Dallas dentist Carole Ann Boyd has treated HIV- and AIDS-positive Texans with dignity since the 1980s. Her embrace of the LGBTQ+ community more broadly is even more personally meaningful.

PRIDE MONTH this past June—and, indeed, every June—has special resonance for Dr. Carole Ann Boyd. In 1984, as a recent graduate of Baylor College of Dentistry in Dallas, she diagnosed a new dental patient with AIDS—an illness the Centers for Disease Control had given a name to only two years earlier.

Today, 37 years later, Dr. Boyd reflects on a career that has focused in no small part on the dental health of the LGBTQ+ community. She was instrumental in creating, in 1991, the Ryan White Dental Clinic at the San Antonio AIDS Foundation, which she led as its inaugural dental director. Then, returning to Dallas in 1992, she reestablished dental operations at the Nelson-Tebedo Clinic for AIDS Research and was its director of dental services for the next half-decade.

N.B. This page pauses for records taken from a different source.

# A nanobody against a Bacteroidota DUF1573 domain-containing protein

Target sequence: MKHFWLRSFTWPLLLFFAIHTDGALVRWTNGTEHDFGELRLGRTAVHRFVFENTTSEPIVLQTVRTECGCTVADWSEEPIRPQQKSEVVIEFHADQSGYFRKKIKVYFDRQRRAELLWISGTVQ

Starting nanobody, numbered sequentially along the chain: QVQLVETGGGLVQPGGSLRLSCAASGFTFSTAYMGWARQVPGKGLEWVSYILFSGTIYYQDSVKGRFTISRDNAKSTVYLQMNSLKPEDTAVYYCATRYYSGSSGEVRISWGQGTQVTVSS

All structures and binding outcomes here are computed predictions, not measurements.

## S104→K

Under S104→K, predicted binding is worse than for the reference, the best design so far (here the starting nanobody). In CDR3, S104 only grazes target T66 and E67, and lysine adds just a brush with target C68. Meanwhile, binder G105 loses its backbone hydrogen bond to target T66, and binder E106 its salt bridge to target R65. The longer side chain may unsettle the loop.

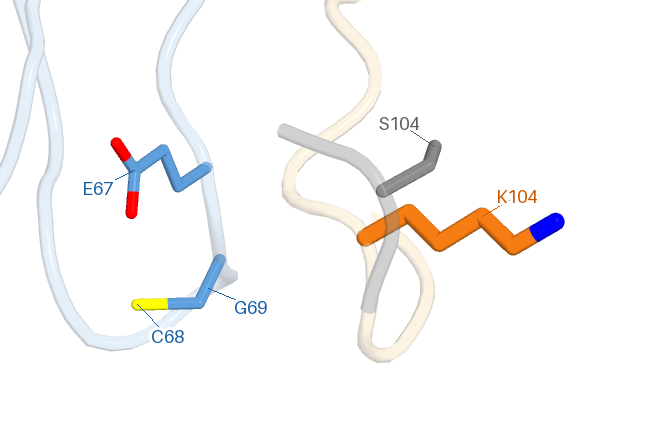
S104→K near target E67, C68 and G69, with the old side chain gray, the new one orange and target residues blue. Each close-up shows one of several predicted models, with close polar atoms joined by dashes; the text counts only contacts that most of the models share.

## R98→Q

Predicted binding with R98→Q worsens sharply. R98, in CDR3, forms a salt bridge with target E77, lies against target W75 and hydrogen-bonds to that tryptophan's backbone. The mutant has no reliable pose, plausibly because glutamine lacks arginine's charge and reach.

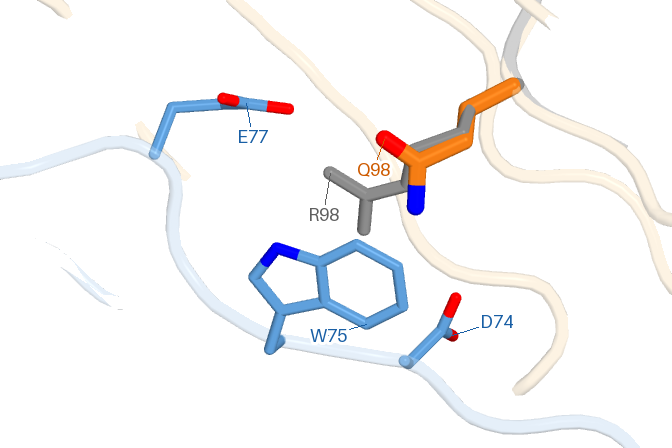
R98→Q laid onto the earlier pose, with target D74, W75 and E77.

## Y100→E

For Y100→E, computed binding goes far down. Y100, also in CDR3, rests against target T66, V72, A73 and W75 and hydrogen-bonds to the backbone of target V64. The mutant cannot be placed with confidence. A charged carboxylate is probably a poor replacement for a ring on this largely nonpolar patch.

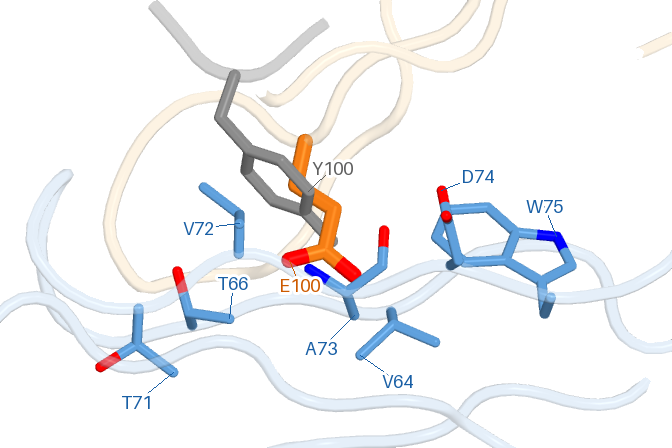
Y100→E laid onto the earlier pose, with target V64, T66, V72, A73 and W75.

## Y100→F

Her work sparked a deeper personal recognition, too: that she was gay and had been closeted throughout her adult life. Now, having been out for many years, she’s fully at peace with herself—and justifiably proud of her early work with HIV/AIDS patients, particularly at a time when the disease carried such an extraordinary stigma. “It’s usually our fear of the unknown that keeps us from doing the right thing,” Dr. Boyd says. Four decades of doing the right thing mark her as especially fearless.